Il faut dire que les entreprises privilégient souvent les enfants du personnel. Or ce personnel n’est pas forcément bruxellois, loin de là! Et puis, il y a la méfiance: celle dont pâtissent les jeunes dont “on ne sait rien” et dont le nom est un peu exotique. Peu à peu, les mentalités changent néanmoins. Certaines entreprises choisissent de s’ouvrir à la diversité. Mais de telles initiatives sont encore rares.
A Cureghem et Molenbeek, ASBL Maks veut donner aux jeunes du quartier l’occasion d’avoir un vrai job, avec un vrai contrat, et cela le plus tôt possible. Les mettre en contact avec un travail valorisant, c’est le combat de Véronique De Leener, la directrice de Maks :”Dans nos quartiers, quand les jeunes quittent l’école, un sur deux ne travaille pas. Pour moi, il faut les activer le plus tôt possible, avant qu’ils n’aient décroché de l’école“.

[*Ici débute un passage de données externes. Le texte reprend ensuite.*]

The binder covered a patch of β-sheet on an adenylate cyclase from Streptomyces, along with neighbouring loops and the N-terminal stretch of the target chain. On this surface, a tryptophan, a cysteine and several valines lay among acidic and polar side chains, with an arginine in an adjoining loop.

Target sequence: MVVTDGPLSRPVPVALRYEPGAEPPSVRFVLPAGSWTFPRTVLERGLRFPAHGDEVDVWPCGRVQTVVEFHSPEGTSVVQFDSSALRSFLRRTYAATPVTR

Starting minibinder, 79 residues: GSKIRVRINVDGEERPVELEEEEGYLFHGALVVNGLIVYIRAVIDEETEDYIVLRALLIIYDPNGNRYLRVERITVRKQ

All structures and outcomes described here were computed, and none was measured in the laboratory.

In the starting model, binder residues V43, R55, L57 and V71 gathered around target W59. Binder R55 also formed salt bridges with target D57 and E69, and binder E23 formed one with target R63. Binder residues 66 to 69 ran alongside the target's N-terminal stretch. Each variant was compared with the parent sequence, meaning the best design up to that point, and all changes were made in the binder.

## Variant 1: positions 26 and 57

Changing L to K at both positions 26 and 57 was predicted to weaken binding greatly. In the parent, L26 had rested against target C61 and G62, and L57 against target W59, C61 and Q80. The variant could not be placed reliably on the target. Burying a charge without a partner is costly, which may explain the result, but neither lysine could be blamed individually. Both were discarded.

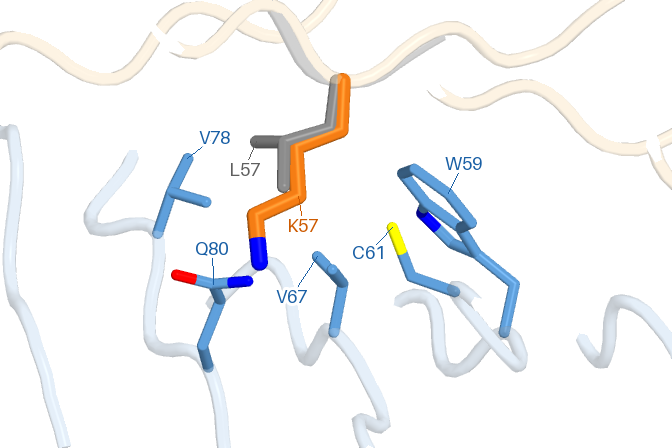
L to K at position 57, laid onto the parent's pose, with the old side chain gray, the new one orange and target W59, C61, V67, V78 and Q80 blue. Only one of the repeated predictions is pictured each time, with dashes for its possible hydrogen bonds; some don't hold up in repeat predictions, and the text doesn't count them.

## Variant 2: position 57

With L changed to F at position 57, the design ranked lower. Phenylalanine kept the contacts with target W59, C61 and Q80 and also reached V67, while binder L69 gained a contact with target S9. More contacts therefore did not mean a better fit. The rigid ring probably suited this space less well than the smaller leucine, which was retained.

Maks a donc mis au point le programme Capital Digital, 30 heures de formation pour des jeunes de 15 à 18 ans. S’ils réussissent cette formation en programmation de jeux, ils pourront décrocher un job d’animateur pour des stages de vacances avec les enfants du quartier. Un effet “boule de neige”, selon Véronique De Leener; “Travailler, c’est de l’argent bien sûr, mais cela projette une meilleure image de soi notamment aux parents ou aux copains du quartier“.

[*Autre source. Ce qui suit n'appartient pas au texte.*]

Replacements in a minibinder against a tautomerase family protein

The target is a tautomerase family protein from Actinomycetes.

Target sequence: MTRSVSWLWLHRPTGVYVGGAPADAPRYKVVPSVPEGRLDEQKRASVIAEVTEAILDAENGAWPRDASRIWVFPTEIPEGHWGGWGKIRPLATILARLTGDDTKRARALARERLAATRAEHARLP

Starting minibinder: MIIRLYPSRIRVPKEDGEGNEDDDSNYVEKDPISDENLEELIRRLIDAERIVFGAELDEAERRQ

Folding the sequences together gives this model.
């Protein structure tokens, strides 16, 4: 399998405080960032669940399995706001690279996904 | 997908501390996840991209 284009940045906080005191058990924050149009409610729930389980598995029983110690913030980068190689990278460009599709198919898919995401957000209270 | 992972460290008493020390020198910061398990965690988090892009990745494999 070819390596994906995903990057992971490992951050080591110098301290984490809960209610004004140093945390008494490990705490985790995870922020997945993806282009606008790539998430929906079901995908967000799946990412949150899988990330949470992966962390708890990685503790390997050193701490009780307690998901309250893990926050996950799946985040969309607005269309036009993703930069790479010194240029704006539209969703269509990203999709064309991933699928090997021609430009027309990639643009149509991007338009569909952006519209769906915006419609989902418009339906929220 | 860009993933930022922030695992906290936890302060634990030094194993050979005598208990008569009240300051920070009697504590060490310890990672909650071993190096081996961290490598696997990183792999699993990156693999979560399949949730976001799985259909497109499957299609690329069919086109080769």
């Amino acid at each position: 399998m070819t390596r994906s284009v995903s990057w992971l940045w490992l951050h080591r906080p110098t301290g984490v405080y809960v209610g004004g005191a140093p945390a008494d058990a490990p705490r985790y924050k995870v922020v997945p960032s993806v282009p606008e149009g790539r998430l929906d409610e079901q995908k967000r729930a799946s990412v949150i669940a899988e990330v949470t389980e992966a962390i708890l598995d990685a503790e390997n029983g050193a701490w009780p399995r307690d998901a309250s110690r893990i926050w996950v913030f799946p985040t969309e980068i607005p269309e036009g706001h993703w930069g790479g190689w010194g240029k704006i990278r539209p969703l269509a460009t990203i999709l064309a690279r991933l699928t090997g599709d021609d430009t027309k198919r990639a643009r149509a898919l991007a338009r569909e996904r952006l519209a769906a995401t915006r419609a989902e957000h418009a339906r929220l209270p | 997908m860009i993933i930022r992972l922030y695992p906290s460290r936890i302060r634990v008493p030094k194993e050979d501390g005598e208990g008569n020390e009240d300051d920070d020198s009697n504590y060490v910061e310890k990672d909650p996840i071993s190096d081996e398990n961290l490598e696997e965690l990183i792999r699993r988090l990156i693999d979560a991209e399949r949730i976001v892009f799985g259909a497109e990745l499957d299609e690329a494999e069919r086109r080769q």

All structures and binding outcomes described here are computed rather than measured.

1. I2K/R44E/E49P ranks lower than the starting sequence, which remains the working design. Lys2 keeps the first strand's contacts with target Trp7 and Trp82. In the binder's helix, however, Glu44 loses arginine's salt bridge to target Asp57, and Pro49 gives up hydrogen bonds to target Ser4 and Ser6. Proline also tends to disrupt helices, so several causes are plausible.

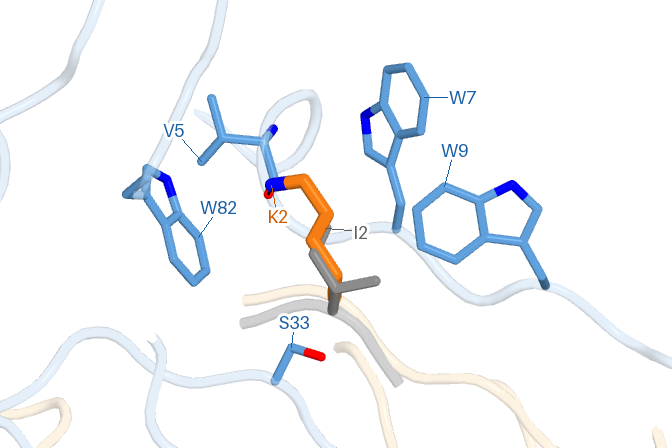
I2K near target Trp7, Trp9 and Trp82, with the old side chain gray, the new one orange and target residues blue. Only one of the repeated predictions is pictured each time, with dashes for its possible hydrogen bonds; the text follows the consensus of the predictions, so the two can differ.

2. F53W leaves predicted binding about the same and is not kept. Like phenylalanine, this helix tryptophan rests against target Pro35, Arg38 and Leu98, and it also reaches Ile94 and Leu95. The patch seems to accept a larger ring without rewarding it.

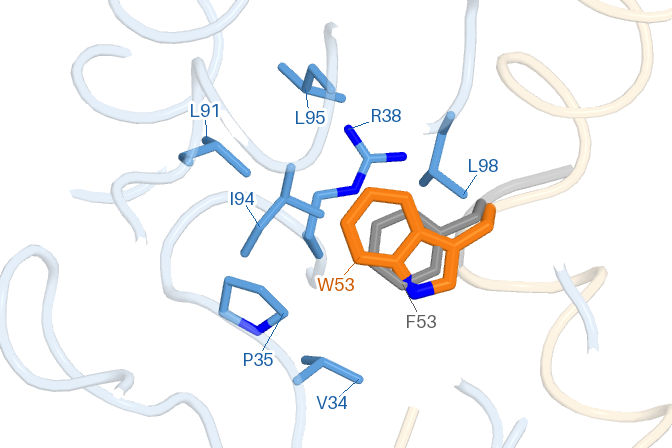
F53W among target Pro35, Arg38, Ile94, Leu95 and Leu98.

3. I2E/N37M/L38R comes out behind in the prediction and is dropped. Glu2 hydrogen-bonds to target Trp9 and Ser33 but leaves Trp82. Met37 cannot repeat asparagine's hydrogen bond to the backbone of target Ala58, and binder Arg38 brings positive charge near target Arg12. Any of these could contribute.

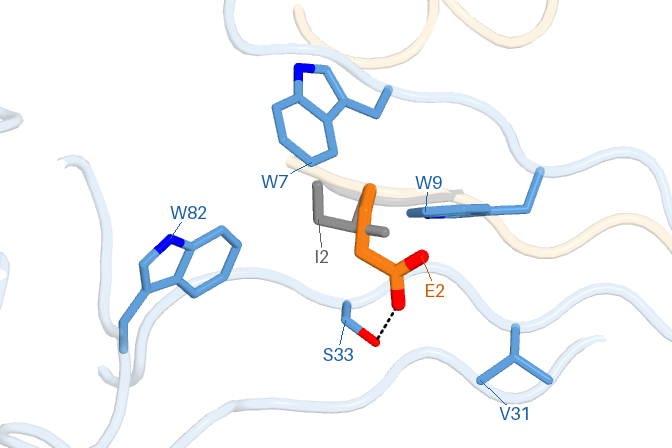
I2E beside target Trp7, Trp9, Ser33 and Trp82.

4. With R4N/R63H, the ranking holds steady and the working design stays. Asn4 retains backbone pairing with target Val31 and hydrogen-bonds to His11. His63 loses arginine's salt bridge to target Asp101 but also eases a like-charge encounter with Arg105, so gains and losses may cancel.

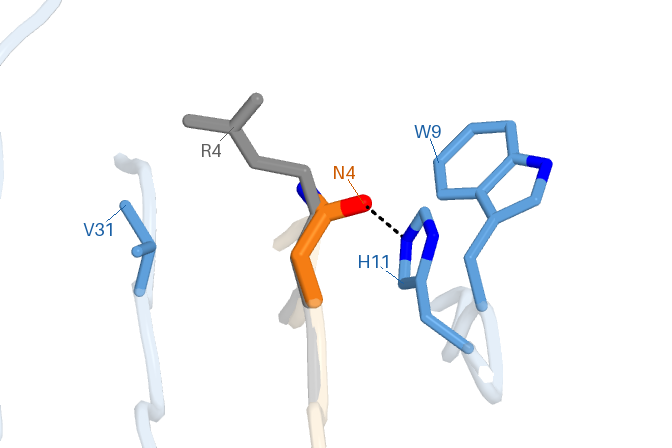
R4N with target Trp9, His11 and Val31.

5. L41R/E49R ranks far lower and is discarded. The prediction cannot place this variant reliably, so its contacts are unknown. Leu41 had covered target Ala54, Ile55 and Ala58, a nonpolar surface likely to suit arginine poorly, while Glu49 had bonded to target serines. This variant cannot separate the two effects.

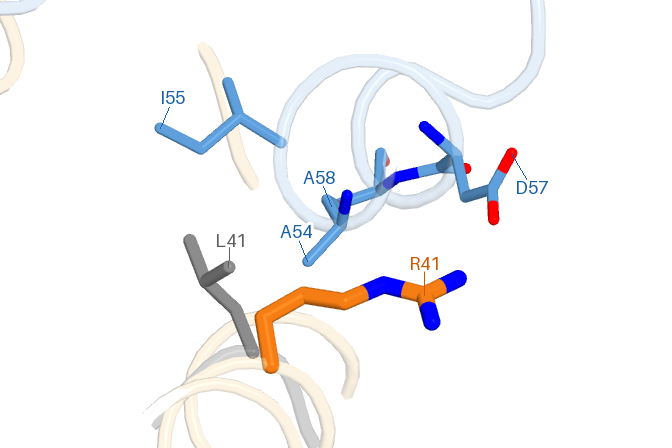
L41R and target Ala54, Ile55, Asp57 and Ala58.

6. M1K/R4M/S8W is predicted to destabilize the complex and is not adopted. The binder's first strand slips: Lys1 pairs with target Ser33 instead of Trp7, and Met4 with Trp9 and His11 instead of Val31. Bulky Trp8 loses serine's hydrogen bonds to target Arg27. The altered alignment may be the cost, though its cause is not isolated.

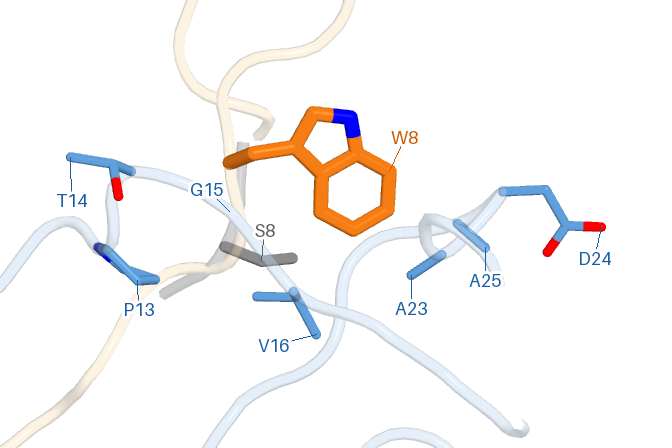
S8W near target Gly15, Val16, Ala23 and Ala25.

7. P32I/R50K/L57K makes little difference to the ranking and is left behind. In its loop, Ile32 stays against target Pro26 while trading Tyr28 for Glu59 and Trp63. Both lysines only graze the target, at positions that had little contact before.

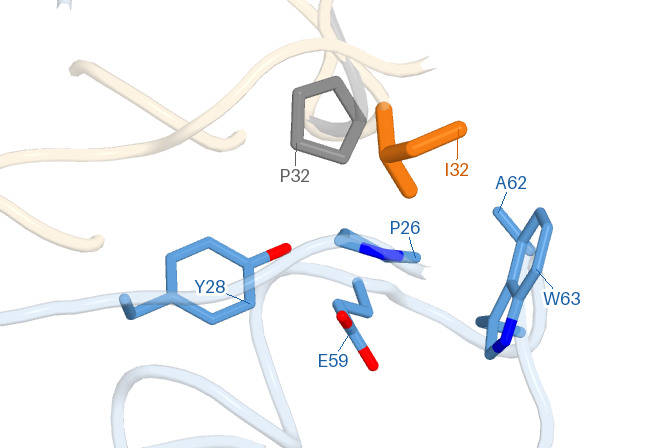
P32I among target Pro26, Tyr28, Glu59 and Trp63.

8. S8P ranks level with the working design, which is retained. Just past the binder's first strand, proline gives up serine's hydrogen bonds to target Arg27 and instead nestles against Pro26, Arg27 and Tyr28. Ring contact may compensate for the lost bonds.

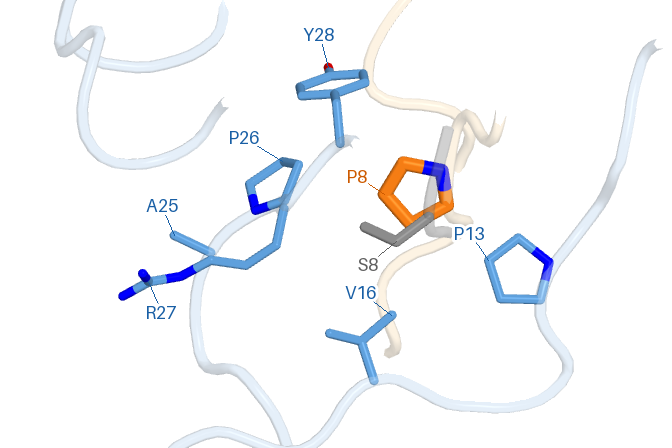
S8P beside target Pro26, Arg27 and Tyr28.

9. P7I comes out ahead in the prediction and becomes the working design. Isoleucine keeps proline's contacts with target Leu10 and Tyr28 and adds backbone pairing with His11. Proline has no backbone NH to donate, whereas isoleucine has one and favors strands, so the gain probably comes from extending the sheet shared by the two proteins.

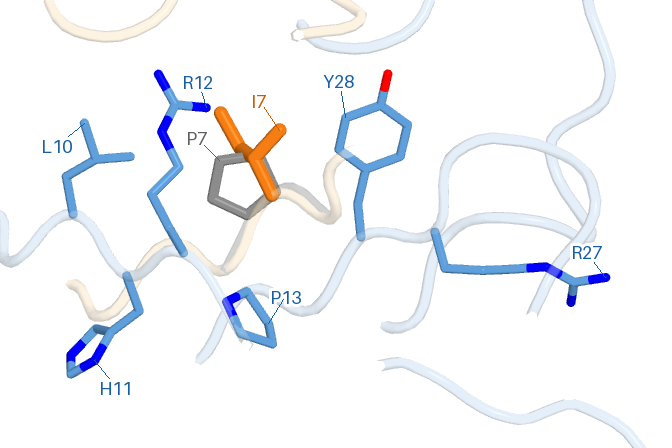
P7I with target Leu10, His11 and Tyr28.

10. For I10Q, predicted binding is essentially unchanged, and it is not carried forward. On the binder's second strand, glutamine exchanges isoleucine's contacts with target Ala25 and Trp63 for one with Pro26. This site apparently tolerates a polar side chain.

Un pied à l’étrier pour prendre confiance en soi
Ousmane termine cette formation. Dans quelques jours, il aura peut-être de nouvelles responsabilités. Celles de s’occuper d’enfants parfois turbulents…”quand j’étais petit, moi, j’étais une vraie pile électrique, alors ce boulot, cela ne va pas être facile. Mais je vais m’y faire, l’argent, il faut le mériter“. Et il le confirme, trouver un vrai job d’étudiant dans le quartier, quand on a 17 ans, c’est vraiment difficile. Et en quelques jours de formation, Mustapha, l’un des moniteurs du groupe, a vu les jeunes changer. “S’occuper d’enfants, cela les responsabilise et en plus dans un domaine comme l’informatique, cela les valorise. Qui sait, cela leur donnera peut-être des idées de métiers pour plus tard“.

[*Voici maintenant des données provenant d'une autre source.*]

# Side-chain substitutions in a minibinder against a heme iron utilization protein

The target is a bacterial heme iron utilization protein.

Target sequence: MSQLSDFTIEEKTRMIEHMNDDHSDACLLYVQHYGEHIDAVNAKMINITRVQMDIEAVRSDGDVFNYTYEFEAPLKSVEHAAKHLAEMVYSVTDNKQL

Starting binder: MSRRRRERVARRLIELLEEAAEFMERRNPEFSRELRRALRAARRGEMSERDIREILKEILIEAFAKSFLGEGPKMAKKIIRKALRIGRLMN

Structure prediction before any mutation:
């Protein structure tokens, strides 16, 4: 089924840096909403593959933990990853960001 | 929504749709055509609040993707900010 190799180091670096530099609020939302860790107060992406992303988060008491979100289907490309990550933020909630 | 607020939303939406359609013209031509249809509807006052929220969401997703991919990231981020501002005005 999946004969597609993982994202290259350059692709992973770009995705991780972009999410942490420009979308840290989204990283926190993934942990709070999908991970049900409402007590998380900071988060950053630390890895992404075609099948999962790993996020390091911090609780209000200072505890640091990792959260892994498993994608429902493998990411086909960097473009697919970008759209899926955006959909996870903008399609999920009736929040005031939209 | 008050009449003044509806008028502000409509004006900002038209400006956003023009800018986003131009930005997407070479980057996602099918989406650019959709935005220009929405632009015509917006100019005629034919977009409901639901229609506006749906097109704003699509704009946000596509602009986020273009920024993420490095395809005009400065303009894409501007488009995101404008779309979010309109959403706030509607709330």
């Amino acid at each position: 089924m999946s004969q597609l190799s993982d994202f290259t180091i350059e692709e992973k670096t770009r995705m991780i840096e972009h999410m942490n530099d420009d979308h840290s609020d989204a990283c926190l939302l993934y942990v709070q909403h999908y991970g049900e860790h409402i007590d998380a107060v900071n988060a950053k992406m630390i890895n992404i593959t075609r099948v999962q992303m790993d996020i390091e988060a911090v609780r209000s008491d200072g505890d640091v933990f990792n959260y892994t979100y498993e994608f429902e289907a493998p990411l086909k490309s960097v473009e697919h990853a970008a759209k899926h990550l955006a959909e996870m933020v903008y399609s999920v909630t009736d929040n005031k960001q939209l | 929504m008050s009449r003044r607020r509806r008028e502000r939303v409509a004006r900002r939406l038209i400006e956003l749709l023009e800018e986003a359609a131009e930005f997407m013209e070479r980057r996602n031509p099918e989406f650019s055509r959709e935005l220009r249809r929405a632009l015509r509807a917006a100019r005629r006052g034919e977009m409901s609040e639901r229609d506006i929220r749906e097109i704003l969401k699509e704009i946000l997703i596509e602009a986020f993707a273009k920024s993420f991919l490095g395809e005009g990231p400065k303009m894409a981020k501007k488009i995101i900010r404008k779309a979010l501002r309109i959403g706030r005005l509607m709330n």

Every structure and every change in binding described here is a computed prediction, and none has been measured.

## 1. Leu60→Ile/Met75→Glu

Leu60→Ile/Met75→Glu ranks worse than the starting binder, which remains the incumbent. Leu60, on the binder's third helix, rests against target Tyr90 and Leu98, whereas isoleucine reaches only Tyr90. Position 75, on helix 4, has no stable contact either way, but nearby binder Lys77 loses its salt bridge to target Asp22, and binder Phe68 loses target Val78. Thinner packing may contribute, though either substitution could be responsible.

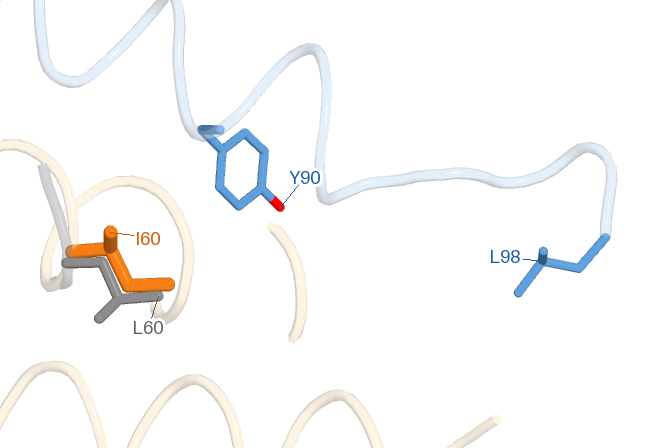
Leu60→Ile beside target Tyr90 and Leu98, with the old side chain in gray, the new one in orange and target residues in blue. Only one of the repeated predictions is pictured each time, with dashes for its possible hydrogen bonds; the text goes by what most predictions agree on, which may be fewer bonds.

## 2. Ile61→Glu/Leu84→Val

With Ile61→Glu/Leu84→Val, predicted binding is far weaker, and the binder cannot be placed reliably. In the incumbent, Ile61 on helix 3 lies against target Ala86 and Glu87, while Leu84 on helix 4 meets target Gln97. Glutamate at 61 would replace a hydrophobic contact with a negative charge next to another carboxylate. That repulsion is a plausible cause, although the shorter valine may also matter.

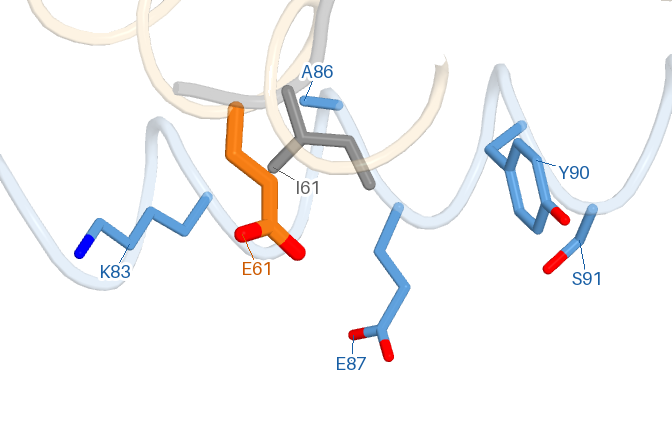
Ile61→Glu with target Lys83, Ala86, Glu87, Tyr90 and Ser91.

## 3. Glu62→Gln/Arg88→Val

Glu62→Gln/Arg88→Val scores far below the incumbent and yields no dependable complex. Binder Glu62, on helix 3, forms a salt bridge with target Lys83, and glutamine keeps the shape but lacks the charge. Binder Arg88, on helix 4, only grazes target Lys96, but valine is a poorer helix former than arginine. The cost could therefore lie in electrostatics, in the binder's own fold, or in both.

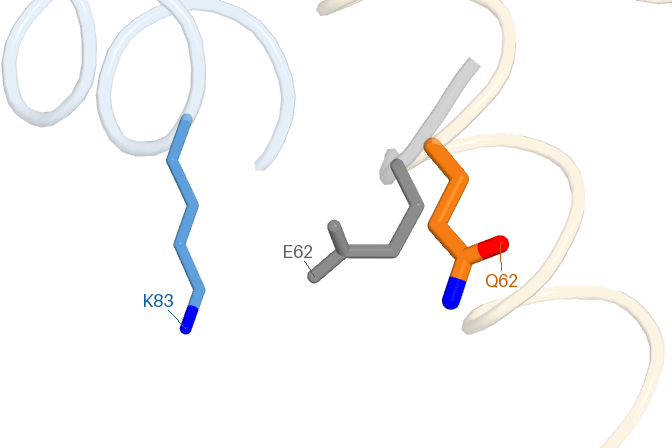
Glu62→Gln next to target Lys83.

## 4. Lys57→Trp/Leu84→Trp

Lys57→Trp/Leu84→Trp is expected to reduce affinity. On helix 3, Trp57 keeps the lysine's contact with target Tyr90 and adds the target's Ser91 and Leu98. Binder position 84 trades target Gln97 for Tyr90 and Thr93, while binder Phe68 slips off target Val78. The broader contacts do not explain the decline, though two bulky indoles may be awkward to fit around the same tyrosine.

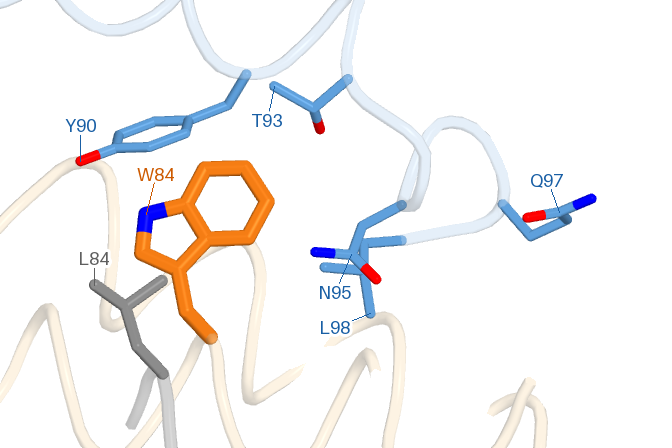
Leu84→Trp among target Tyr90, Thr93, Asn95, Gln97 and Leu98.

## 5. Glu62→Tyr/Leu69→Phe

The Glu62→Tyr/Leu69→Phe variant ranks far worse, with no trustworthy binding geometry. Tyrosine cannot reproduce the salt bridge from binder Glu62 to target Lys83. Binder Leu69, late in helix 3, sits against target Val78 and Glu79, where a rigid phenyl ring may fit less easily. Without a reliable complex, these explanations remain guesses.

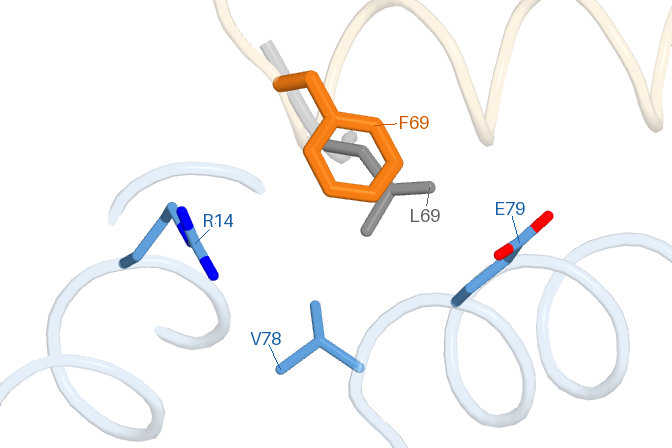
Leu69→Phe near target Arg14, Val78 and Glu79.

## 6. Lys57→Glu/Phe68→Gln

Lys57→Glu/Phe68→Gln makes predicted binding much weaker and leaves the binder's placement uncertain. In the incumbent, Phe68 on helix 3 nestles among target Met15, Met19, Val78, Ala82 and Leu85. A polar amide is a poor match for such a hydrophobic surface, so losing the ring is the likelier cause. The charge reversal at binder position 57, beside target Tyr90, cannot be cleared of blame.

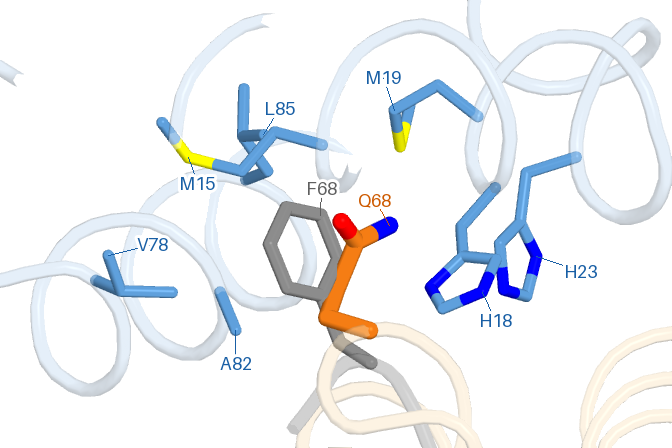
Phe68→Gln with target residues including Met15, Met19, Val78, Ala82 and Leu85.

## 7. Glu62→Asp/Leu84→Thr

Véronique De Leener ne dit pas autre chose. “Nous voulions leur donner un job valorisant et qui soit un plus sur leur CV“. Pour cela, la quinzaine de jeunes inscrits chez Capital Digital devront aussi acquérir les codes du monde du travail : Arriver à l’heure. Ne pas consulter en permanence son GSM et les réseaux sociaux. Un déclic aussi pour ensuite oser postuler ailleurs, dans un autre quartier, dans un autre secteur, l’an prochain.